# BRIEF
Report every line below that holds the word "gives".

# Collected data
-*-*-

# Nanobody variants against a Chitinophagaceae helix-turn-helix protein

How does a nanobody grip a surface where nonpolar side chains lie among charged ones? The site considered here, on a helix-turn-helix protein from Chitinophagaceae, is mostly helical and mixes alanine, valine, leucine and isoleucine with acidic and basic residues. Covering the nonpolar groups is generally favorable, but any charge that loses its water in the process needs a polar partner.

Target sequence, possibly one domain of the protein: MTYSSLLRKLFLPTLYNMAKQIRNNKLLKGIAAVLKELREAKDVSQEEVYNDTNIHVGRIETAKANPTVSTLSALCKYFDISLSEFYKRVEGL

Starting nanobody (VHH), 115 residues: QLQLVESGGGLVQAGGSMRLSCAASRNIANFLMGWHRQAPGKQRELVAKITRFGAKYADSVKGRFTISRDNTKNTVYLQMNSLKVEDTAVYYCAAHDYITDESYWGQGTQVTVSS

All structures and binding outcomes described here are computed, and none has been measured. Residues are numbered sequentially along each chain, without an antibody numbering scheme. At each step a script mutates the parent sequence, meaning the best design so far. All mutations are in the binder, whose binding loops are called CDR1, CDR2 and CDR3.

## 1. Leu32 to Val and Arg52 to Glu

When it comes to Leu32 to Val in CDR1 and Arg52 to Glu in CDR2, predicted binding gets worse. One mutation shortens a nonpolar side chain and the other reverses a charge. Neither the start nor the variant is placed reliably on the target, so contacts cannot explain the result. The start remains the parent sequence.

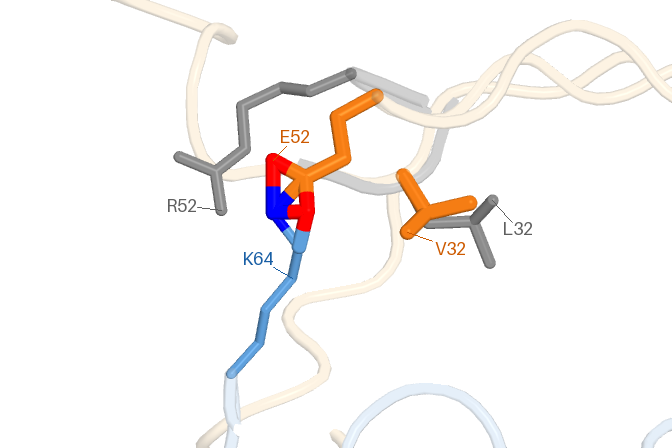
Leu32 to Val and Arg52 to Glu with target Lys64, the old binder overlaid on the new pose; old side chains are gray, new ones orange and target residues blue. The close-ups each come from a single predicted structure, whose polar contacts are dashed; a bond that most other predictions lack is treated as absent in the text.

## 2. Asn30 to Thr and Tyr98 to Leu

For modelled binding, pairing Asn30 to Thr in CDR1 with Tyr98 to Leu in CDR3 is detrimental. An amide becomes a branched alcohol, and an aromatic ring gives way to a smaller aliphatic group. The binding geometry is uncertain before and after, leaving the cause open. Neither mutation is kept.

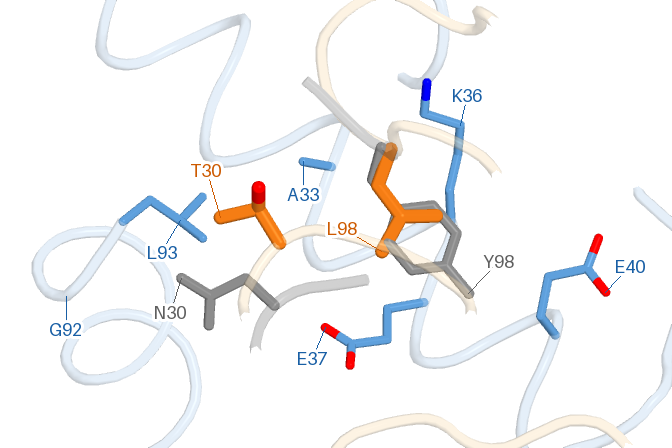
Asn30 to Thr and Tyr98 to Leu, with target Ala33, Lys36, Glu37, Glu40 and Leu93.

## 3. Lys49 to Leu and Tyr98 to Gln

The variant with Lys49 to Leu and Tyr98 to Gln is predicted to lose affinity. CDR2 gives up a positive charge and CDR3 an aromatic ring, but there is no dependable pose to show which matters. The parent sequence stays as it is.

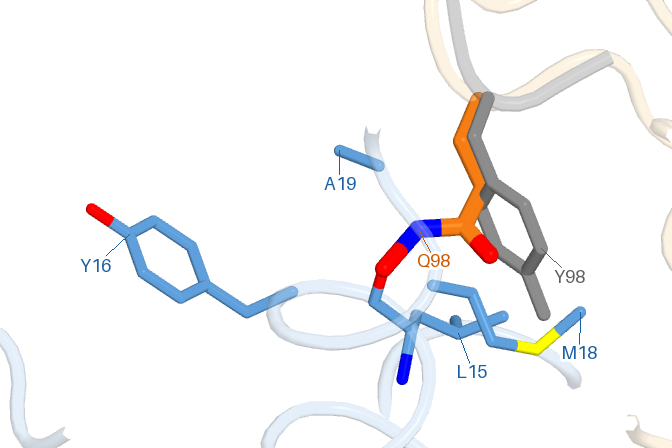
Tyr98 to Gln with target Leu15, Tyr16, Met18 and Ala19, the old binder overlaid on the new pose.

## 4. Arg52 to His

-*-*-

# SOLVED PROBLEM
For modelled binding, pairing Asn30 to Thr in CDR1 with Tyr98 to Leu in CDR3 is detrimental. An amide becomes a branched alcohol, and an aromatic ring gives way to a smaller aliphatic group. The binding geometry is uncertain before and after, leaving the cause open. Neither mutation is kept.
The variant with Lys49 to Leu and Tyr98 to Gln is predicted to lose affinity. CDR2 gives up a positive charge and CDR3 an aromatic ring, but there is no dependable pose to show which matters. The parent sequence stays as it is.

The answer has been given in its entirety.